With the pandemic as being a boon to a lot of tech businesses, it seemed strange that Zamir’s expertise within creating virtual realms did not receive a lift too. But as he explains it, to produce a virtual world is just not cheap and not quick.
You need to spend on the content material, on hardware and, on the platform. Yet no one wanted to invest, not when you got low cost solutions such as Meets, Teams, Zoom. “So it wasn’t really boon period for us, ” he admits that. Compounding this was the truth that the oil and gas market which was one of Innoveam’s primary market was also badly affected, especially in 2020 and 2021.
“We were significantly impacted over the past two years. It is often very tough, ” Zamir admits. Even worse, the funding obtained from MTDC, instead to grow the business, needed to be used to minimize the hit their business took from the outbreak.

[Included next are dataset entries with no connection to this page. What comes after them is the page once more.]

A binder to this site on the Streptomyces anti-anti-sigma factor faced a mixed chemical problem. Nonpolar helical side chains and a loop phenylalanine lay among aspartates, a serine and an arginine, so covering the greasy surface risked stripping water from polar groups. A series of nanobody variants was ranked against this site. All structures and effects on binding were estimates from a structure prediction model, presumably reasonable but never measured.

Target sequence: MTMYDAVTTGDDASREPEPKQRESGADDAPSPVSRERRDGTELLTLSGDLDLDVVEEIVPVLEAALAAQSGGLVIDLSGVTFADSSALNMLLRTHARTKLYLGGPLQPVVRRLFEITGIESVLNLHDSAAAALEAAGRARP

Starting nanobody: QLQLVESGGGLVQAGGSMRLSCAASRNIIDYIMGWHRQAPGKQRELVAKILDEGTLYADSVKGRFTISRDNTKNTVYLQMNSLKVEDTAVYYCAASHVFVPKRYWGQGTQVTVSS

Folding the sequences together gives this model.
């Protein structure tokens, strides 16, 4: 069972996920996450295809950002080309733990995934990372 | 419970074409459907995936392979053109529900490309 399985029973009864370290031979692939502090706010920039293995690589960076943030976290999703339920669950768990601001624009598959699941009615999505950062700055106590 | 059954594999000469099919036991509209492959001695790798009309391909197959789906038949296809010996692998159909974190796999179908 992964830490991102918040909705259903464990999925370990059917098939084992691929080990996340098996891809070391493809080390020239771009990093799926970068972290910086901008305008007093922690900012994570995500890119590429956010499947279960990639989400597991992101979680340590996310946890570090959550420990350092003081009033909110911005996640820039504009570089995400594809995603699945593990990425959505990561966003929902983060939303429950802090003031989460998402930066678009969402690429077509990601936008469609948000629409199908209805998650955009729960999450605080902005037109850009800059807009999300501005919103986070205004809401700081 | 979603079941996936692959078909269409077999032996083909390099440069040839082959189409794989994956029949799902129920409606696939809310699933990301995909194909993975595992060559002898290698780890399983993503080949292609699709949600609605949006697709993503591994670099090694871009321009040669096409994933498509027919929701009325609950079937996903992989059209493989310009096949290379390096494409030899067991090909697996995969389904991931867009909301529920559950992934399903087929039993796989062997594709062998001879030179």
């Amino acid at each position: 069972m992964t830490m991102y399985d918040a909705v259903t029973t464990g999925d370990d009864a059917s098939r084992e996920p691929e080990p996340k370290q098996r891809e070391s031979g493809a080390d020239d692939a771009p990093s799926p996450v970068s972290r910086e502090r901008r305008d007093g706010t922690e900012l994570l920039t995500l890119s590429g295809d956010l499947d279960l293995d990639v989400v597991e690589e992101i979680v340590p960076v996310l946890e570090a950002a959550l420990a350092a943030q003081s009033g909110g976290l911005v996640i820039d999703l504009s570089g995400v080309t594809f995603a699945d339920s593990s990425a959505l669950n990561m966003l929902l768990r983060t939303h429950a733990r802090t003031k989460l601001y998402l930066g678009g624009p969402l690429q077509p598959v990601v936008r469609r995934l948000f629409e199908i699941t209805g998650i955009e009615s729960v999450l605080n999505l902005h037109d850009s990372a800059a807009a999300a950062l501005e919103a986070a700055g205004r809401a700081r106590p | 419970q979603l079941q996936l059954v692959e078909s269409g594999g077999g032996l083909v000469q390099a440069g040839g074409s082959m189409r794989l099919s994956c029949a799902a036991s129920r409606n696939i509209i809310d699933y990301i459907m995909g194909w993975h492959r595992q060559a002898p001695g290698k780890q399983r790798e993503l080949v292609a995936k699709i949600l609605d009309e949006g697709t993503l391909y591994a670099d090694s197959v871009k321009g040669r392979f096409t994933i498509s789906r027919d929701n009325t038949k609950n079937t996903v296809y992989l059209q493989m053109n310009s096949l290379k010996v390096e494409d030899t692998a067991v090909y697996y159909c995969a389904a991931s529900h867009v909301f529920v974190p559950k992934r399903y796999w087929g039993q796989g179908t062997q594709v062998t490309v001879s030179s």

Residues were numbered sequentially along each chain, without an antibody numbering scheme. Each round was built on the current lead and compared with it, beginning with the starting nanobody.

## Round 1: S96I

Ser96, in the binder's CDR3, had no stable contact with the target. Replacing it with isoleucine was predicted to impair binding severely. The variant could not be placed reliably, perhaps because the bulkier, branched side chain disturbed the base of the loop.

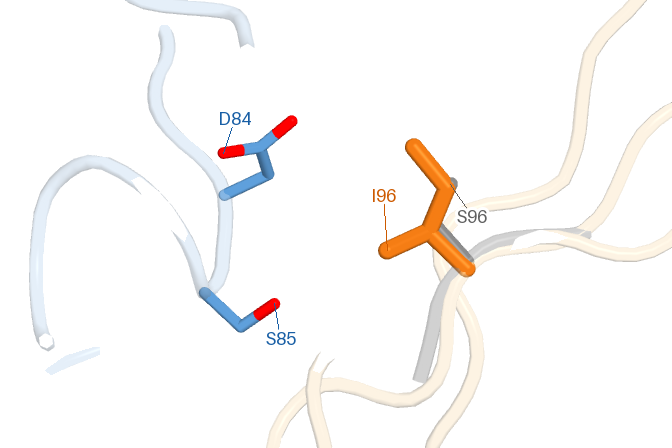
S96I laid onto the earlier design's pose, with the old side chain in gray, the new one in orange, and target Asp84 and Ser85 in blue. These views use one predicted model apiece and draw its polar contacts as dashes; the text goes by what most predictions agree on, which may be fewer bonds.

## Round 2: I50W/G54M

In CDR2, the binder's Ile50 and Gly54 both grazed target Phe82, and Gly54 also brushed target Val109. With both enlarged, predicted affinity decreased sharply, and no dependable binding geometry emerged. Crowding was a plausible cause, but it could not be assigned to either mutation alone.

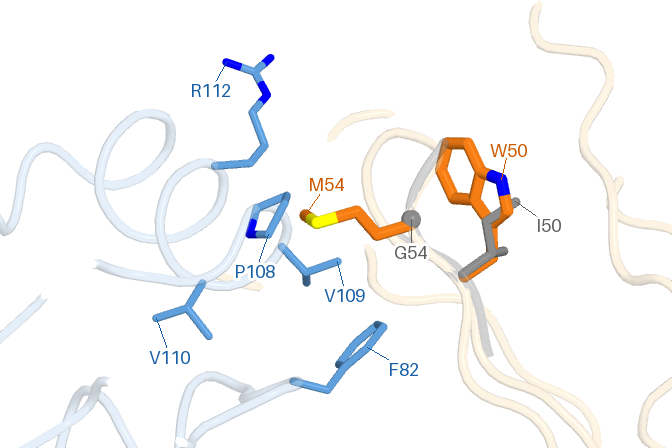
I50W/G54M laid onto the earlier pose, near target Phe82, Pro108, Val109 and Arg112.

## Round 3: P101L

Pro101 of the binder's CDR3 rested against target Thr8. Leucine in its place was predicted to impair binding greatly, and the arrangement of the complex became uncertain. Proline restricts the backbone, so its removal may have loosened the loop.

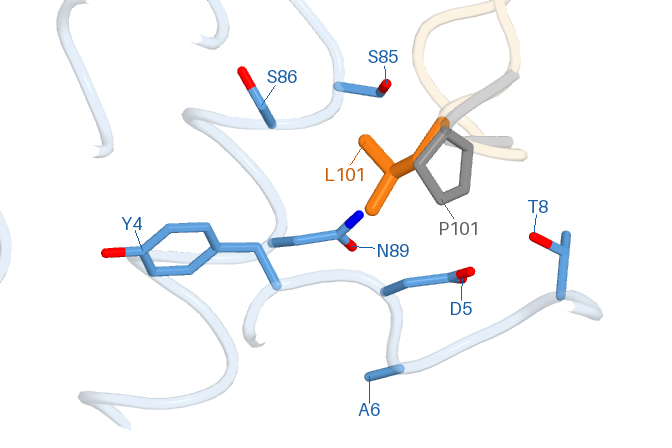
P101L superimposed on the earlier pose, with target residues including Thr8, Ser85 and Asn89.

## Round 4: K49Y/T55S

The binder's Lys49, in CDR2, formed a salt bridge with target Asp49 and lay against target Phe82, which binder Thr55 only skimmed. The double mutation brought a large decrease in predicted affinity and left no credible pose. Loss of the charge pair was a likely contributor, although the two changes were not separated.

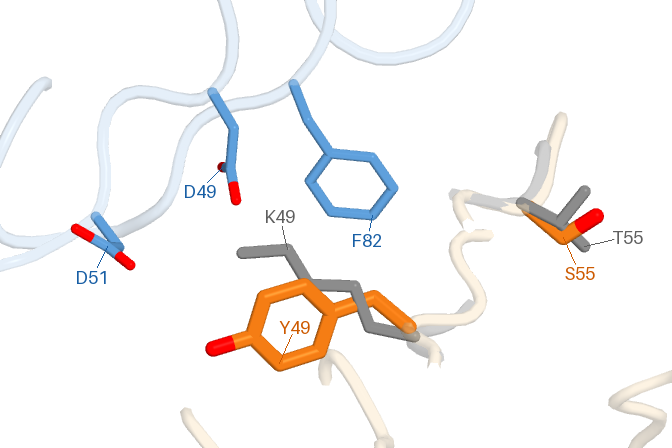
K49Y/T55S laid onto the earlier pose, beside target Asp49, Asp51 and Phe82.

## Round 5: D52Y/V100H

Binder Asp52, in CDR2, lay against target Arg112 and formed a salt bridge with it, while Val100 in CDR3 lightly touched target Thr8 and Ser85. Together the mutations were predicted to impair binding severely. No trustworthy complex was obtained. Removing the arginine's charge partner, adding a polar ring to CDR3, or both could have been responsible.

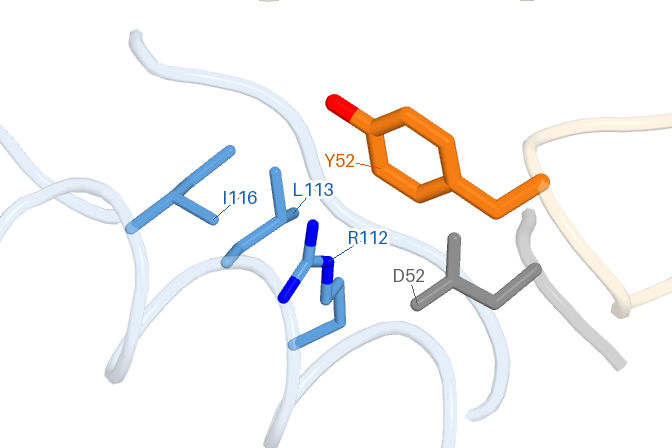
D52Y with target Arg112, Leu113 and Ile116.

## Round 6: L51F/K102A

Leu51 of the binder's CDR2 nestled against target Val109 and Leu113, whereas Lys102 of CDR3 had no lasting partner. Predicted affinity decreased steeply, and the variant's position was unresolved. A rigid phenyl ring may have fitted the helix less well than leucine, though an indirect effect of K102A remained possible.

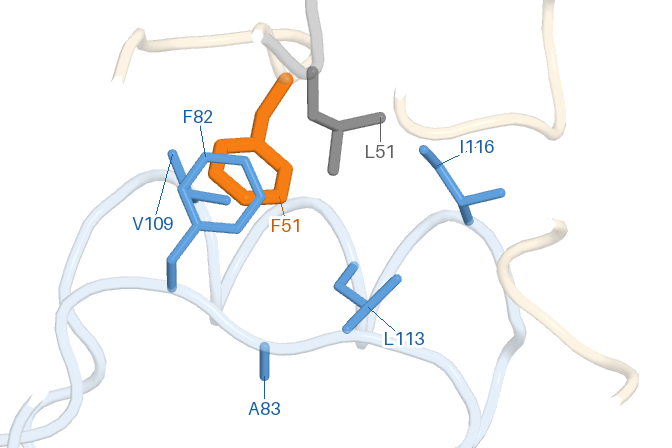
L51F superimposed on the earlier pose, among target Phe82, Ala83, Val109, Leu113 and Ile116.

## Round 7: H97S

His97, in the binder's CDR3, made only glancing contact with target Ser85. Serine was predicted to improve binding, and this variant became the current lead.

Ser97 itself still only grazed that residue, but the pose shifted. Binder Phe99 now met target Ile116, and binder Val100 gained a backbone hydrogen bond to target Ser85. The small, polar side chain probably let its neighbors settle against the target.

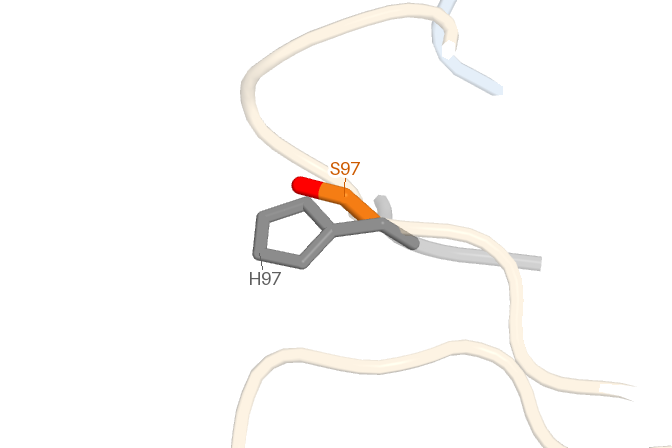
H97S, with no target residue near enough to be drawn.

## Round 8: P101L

Thankfully for Zamir, along with over two decades associated with helping tech business owners MTDC understood the particular predicament Innoveam is at and the two parties renegotiated, expectations, breakthrough and other targets. “And now I have a lot more breathing space, ” says a grateful Zamir. “They realized my condition and also have been very helpful within opening doors plus opportunities. ”
Looking forward, Zamir is excited, pointing to just how IoT, sensors, impair computing, AI machine learning are becoming mature technologies in the corporate world and with the additional impact of 5G to come.
Describing its effect as “absolutely awesome, ” Zamir says, “I can’t wait for 5G implementation within Malaysia. ” He could be confident that Inoveam is in the right position to deliver virtual reality conditions that allow business and people to work together.